4. If at all possible, try making a solid mechanical connection prior to soldering and try to prevent the item(s) being soldered from moving. In the example for this post, the jack was secured in a vice grip - the resistors's leads were tightly bent around the solder lugs on the stereo jack and the 20 gauge wire was tightly wrapped around the resistor’s lead prior to soldering. It is acceptable to LIGHTLY tin stranded wire to help it hold its shape when attaching it onto another item.
5. Let the solder flow into the connection. Commit and place the freshly tinned tip of the soldering iron firmly onto the work with light steady pressure and immediately try to feed a little solder into the location where the soldering iron is touching the work to begin melting the solder. The molten solder will aid in quickly pulling the heat from the soldering iron into the work and once the flow begins, keep feeding the solder until the item is satisfactorily soldered (but not to the point you are creating a large blob of solder) then quickly remove the soldering iron from the work. Also, while the solder is flowing, by dragging the tip of the soldering iron across the work one can spread the solder on the work … helpful when trying to fill an eyelet or soldering a long wire splice. When soldering stranded wire, consider placing the tip of the soldering iron under the wire, then feed in a little solder and once the solder begins flowing, transition the solder so it feeds in from the top of the wire directly above the soldering iron tip … for long splices move the iron across the bottom of the wire while following and feeding in solder along the top of the wire.

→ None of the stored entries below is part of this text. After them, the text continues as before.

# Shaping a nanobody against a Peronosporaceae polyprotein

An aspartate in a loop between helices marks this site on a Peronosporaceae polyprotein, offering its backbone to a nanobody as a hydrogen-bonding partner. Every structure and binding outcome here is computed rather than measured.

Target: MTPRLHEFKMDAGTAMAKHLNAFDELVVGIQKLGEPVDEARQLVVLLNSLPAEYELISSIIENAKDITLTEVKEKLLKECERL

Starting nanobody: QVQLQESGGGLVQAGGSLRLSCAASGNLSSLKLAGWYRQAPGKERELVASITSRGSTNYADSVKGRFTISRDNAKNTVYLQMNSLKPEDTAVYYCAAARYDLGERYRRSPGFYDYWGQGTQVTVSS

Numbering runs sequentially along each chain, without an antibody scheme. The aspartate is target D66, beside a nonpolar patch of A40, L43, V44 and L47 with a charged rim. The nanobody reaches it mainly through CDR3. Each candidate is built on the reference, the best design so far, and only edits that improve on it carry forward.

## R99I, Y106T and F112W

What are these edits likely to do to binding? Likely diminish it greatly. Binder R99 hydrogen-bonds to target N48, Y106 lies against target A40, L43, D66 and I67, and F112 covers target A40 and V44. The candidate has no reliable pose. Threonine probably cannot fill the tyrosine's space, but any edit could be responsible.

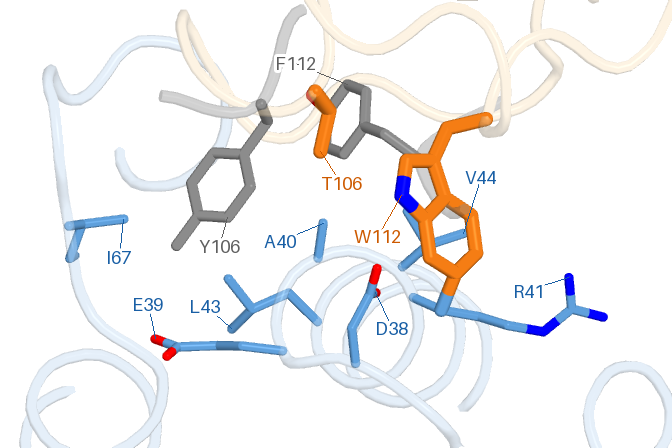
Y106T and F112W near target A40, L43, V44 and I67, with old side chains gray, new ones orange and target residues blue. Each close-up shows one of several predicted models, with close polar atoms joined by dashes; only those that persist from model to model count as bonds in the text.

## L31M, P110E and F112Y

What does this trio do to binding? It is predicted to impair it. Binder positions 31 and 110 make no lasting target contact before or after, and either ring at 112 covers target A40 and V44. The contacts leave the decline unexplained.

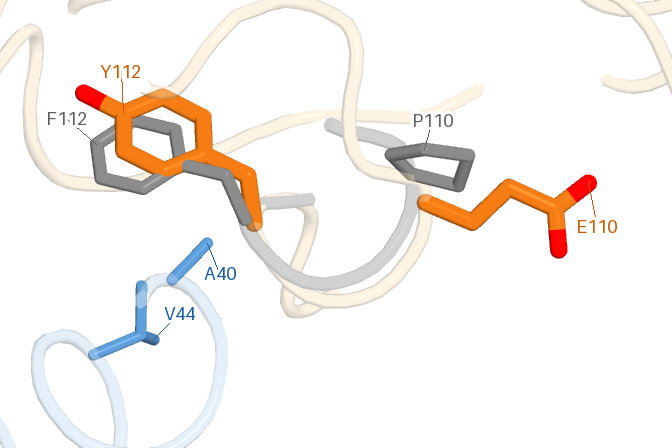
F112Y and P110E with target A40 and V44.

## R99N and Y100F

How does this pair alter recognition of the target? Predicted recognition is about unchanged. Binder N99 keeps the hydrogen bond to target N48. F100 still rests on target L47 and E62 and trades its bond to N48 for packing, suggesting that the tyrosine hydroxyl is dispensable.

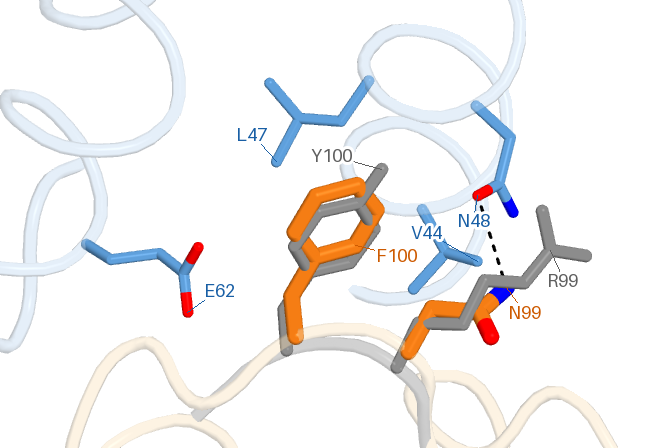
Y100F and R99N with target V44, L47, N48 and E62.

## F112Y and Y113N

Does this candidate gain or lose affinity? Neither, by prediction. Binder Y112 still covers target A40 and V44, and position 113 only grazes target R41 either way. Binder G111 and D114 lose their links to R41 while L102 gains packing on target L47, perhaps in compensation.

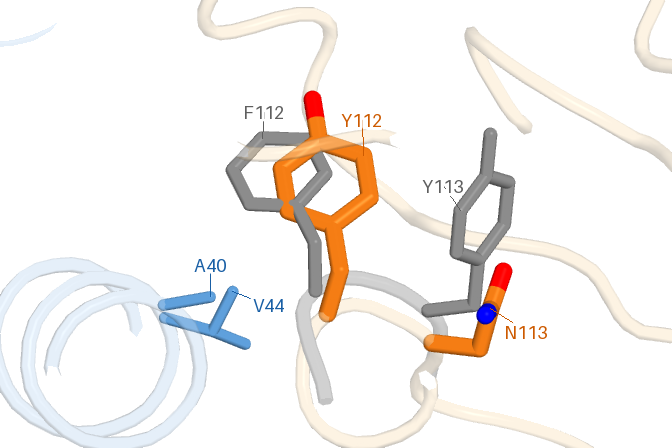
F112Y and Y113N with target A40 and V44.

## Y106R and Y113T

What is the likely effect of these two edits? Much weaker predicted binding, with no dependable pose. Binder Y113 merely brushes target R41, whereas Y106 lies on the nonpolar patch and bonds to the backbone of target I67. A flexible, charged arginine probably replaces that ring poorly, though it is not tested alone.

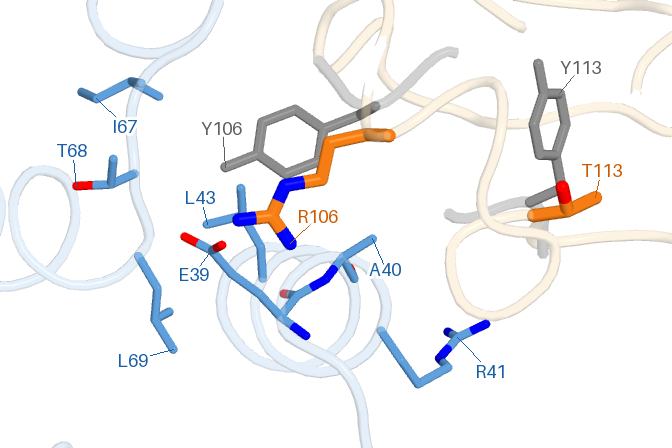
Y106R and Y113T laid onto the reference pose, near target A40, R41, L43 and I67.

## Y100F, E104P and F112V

As always when learning a new skill, try experimenting and become comfortable with your soldering iron by soldering few pieces of scrap wire together until you get the hang of it. By following the five tips above you should have yourself making quality solder joints with very little practice.
The heat shrink tubing slid over the solder joints on the stereo jack and shrunk. Next the 22 gauge wire is wrapped around the resistor lead and ready for soldering.
After the 47K ohm resistors were soldered onto the tip and ring terminals on the 1/8" stereo jack, the heat shrink tubing was slid over the solder joint and shrunk with a heat gun. Next a 22 gauge wire was wrapped around the leads from the resistors and soldered.
The 22 gauge wire is now soldered onto the resistor leads and ready for more heat shrink tubing.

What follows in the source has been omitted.